# WHAT THIS TASK INVOLVES
Could you reproduce every record below exactly as it stands?

# SUPPLIED DATA
= Beginning of Section =
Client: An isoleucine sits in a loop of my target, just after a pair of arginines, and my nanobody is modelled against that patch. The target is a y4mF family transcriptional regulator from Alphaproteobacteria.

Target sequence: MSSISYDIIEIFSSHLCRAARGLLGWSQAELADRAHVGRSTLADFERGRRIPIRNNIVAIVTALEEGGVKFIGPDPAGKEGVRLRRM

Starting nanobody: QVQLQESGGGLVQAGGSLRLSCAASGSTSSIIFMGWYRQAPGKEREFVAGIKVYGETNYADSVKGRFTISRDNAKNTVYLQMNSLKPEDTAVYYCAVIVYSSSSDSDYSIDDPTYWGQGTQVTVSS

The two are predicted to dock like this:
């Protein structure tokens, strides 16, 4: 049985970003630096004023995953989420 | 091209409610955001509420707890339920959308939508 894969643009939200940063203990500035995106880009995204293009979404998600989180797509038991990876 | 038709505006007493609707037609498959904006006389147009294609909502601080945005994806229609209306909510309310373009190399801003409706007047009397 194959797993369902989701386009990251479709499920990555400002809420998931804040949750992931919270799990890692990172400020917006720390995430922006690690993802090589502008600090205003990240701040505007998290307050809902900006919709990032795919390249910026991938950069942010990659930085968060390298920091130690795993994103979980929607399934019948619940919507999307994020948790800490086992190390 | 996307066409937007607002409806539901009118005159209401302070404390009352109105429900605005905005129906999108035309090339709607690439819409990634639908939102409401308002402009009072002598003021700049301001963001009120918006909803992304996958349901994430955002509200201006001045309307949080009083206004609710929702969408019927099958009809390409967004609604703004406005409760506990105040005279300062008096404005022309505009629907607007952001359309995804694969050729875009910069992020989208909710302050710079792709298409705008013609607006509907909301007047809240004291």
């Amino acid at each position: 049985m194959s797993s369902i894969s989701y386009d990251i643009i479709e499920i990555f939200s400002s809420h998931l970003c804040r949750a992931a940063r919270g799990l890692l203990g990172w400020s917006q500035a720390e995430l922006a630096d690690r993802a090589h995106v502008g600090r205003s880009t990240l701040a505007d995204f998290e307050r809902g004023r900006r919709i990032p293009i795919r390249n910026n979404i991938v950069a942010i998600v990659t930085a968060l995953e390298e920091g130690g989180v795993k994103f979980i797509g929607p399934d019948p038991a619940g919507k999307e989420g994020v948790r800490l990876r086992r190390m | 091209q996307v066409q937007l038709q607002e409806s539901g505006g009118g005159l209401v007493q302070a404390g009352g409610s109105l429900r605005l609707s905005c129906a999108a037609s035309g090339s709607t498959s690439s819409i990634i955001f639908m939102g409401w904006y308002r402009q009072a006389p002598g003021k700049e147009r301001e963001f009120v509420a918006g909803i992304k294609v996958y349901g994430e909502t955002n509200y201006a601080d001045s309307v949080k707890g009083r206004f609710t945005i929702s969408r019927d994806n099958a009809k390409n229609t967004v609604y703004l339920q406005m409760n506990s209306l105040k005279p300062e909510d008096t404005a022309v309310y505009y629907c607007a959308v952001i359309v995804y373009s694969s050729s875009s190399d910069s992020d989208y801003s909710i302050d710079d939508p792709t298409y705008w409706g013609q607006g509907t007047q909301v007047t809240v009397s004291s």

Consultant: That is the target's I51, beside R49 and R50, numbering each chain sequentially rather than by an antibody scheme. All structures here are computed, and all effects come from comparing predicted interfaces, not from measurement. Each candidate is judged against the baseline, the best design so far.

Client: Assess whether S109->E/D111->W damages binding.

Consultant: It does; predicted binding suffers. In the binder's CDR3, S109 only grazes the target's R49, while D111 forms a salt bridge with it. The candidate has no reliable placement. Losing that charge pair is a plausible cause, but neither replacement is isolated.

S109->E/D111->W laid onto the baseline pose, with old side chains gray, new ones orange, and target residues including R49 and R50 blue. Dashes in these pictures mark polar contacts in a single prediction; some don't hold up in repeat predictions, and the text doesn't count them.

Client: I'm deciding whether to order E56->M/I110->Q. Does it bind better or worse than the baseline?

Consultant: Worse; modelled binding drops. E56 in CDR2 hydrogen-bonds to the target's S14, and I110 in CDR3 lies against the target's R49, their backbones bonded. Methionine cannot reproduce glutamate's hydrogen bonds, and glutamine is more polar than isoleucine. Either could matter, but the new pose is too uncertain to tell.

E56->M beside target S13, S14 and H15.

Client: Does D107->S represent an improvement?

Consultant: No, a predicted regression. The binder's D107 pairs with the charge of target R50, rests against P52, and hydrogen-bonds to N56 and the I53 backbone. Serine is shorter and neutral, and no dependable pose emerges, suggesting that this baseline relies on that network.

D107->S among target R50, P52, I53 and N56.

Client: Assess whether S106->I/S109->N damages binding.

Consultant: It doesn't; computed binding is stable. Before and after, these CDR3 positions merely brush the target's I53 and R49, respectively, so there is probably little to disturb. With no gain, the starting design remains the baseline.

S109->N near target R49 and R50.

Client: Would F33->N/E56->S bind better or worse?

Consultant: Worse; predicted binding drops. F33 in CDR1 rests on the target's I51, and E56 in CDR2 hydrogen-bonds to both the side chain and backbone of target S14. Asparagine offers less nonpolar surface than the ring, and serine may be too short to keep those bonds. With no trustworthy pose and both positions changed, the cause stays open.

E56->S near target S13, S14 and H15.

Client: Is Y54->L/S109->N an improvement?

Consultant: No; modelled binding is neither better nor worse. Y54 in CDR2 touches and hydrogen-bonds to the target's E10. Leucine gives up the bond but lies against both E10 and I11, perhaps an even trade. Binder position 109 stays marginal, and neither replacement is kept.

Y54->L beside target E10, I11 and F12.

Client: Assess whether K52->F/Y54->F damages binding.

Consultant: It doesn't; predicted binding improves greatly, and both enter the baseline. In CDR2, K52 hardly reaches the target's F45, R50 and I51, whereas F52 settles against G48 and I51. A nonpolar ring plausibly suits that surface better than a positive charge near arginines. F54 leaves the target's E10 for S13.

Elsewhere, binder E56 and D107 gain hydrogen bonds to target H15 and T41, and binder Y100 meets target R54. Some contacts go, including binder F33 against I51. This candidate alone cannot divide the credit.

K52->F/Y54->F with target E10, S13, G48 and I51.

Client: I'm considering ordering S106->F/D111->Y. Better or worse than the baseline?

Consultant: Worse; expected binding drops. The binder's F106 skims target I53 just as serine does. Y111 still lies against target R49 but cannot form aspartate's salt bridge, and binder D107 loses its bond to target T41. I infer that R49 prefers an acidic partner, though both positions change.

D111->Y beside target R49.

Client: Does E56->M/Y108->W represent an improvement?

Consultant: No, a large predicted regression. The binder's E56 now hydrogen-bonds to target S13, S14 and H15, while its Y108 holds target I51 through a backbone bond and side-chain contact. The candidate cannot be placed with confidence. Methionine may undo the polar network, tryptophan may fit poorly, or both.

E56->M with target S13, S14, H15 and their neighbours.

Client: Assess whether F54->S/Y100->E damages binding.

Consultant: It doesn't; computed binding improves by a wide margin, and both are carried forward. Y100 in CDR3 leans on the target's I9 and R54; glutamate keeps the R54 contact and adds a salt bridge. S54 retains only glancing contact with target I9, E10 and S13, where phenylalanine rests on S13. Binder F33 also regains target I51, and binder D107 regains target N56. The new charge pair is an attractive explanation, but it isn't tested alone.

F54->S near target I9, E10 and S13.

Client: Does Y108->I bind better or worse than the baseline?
= End of Section =
# ANSWER TO THIS TASK
Client: An isoleucine sits in a loop of my target, just after a pair of arginines, and my nanobody is modelled against that patch. The target is a y4mF family transcriptional regulator from Alphaproteobacteria.

Target sequence: MSSISYDIIEIFSSHLCRAARGLLGWSQAELADRAHVGRSTLADFERGRRIPIRNNIVAIVTALEEGGVKFIGPDPAGKEGVRLRRM

Starting nanobody: QVQLQESGGGLVQAGGSLRLSCAASGSTSSIIFMGWYRQAPGKEREFVAGIKVYGETNYADSVKGRFTISRDNAKNTVYLQMNSLKPEDTAVYYCAVIVYSSSSDSDYSIDDPTYWGQGTQVTVSS

The two are predicted to dock like this:
């Protein structure tokens, strides 16, 4: 049985970003630096004023995953989420 | 091209409610955001509420707890339920959308939508 894969643009939200940063203990500035995106880009995204293009979404998600989180797509038991990876 | 038709505006007493609707037609498959904006006389147009294609909502601080945005994806229609209306909510309310373009190399801003409706007047009397 194959797993369902989701386009990251479709499920990555400002809420998931804040949750992931919270799990890692990172400020917006720390995430922006690690993802090589502008600090205003990240701040505007998290307050809902900006919709990032795919390249910026991938950069942010990659930085968060390298920091130690795993994103979980929607399934019948619940919507999307994020948790800490086992190390 | 996307066409937007607002409806539901009118005159209401302070404390009352109105429900605005905005129906999108035309090339709607690439819409990634639908939102409401308002402009009072002598003021700049301001963001009120918006909803992304996958349901994430955002509200201006001045309307949080009083206004609710929702969408019927099958009809390409967004609604703004406005409760506990105040005279300062008096404005022309505009629907607007952001359309995804694969050729875009910069992020989208909710302050710079792709298409705008013609607006509907909301007047809240004291």
């Amino acid at each position: 049985m194959s797993s369902i894969s989701y386009d990251i643009i479709e499920i990555f939200s400002s809420h998931l970003c804040r949750a992931a940063r919270g799990l890692l203990g990172w400020s917006q500035a720390e995430l922006a630096d690690r993802a090589h995106v502008g600090r205003s880009t990240l701040a505007d995204f998290e307050r809902g004023r900006r919709i990032p293009i795919r390249n910026n979404i991938v950069a942010i998600v990659t930085a968060l995953e390298e920091g130690g989180v795993k994103f979980i797509g929607p399934d019948p038991a619940g919507k999307e989420g994020v948790r800490l990876r086992r190390m | 091209q996307v066409q937007l038709q607002e409806s539901g505006g009118g005159l209401v007493q302070a404390g009352g409610s109105l429900r605005l609707s905005c129906a999108a037609s035309g090339s709607t498959s690439s819409i990634i955001f639908m939102g409401w904006y308002r402009q009072a006389p002598g003021k700049e147009r301001e963001f009120v509420a918006g909803i992304k294609v996958y349901g994430e909502t955002n509200y201006a601080d001045s309307v949080k707890g009083r206004f609710t945005i929702s969408r019927d994806n099958a009809k390409n229609t967004v609604y703004l339920q406005m409760n506990s209306l105040k005279p300062e909510d008096t404005a022309v309310y505009y629907c607007a959308v952001i359309v995804y373009s694969s050729s875009s190399d910069s992020d989208y801003s909710i302050d710079d939508p792709t298409y705008w409706g013609q607006g509907t007047q909301v007047t809240v009397s004291s």

Consultant: That is the target's I51, beside R49 and R50, numbering each chain sequentially rather than by an antibody scheme. All structures here are computed, and all effects come from comparing predicted interfaces, not from measurement. Each candidate is judged against the baseline, the best design so far.

Client: Assess whether S109->E/D111->W damages binding.

Consultant: It does; predicted binding suffers. In the binder's CDR3, S109 only grazes the target's R49, while D111 forms a salt bridge with it. The candidate has no reliable placement. Losing that charge pair is a plausible cause, but neither replacement is isolated.

S109->E/D111->W laid onto the baseline pose, with old side chains gray, new ones orange, and target residues including R49 and R50 blue. Dashes in these pictures mark polar contacts in a single prediction; some don't hold up in repeat predictions, and the text doesn't count them.

Client: I'm deciding whether to order E56->M/I110->Q. Does it bind better or worse than the baseline?

Consultant: Worse; modelled binding drops. E56 in CDR2 hydrogen-bonds to the target's S14, and I110 in CDR3 lies against the target's R49, their backbones bonded. Methionine cannot reproduce glutamate's hydrogen bonds, and glutamine is more polar than isoleucine. Either could matter, but the new pose is too uncertain to tell.

E56->M beside target S13, S14 and H15.

Client: Does D107->S represent an improvement?

Consultant: No, a predicted regression. The binder's D107 pairs with the charge of target R50, rests against P52, and hydrogen-bonds to N56 and the I53 backbone. Serine is shorter and neutral, and no dependable pose emerges, suggesting that this baseline relies on that network.

D107->S among target R50, P52, I53 and N56.

Client: Assess whether S106->I/S109->N damages binding.

Consultant: It doesn't; computed binding is stable. Before and after, these CDR3 positions merely brush the target's I53 and R49, respectively, so there is probably little to disturb. With no gain, the starting design remains the baseline.

S109->N near target R49 and R50.

Client: Would F33->N/E56->S bind better or worse?

Consultant: Worse; predicted binding drops. F33 in CDR1 rests on the target's I51, and E56 in CDR2 hydrogen-bonds to both the side chain and backbone of target S14. Asparagine offers less nonpolar surface than the ring, and serine may be too short to keep those bonds. With no trustworthy pose and both positions changed, the cause stays open.

E56->S near target S13, S14 and H15.

Client: Is Y54->L/S109->N an improvement?

Consultant: No; modelled binding is neither better nor worse. Y54 in CDR2 touches and hydrogen-bonds to the target's E10. Leucine gives up the bond but lies against both E10 and I11, perhaps an even trade. Binder position 109 stays marginal, and neither replacement is kept.

Y54->L beside target E10, I11 and F12.

Client: Assess whether K52->F/Y54->F damages binding.

Consultant: It doesn't; predicted binding improves greatly, and both enter the baseline. In CDR2, K52 hardly reaches the target's F45, R50 and I51, whereas F52 settles against G48 and I51. A nonpolar ring plausibly suits that surface better than a positive charge near arginines. F54 leaves the target's E10 for S13.

Elsewhere, binder E56 and D107 gain hydrogen bonds to target H15 and T41, and binder Y100 meets target R54. Some contacts go, including binder F33 against I51. This candidate alone cannot divide the credit.

K52->F/Y54->F with target E10, S13, G48 and I51.

Client: I'm considering ordering S106->F/D111->Y. Better or worse than the baseline?

Consultant: Worse; expected binding drops. The binder's F106 skims target I53 just as serine does. Y111 still lies against target R49 but cannot form aspartate's salt bridge, and binder D107 loses its bond to target T41. I infer that R49 prefers an acidic partner, though both positions change.

D111->Y beside target R49.

Client: Does E56->M/Y108->W represent an improvement?

Consultant: No, a large predicted regression. The binder's E56 now hydrogen-bonds to target S13, S14 and H15, while its Y108 holds target I51 through a backbone bond and side-chain contact. The candidate cannot be placed with confidence. Methionine may undo the polar network, tryptophan may fit poorly, or both.

E56->M with target S13, S14, H15 and their neighbours.

Client: Assess whether F54->S/Y100->E damages binding.

Consultant: It doesn't; computed binding improves by a wide margin, and both are carried forward. Y100 in CDR3 leans on the target's I9 and R54; glutamate keeps the R54 contact and adds a salt bridge. S54 retains only glancing contact with target I9, E10 and S13, where phenylalanine rests on S13. Binder F33 also regains target I51, and binder D107 regains target N56. The new charge pair is an attractive explanation, but it isn't tested alone.

F54->S near target I9, E10 and S13.

Client: Does Y108->I bind better or worse than the baseline?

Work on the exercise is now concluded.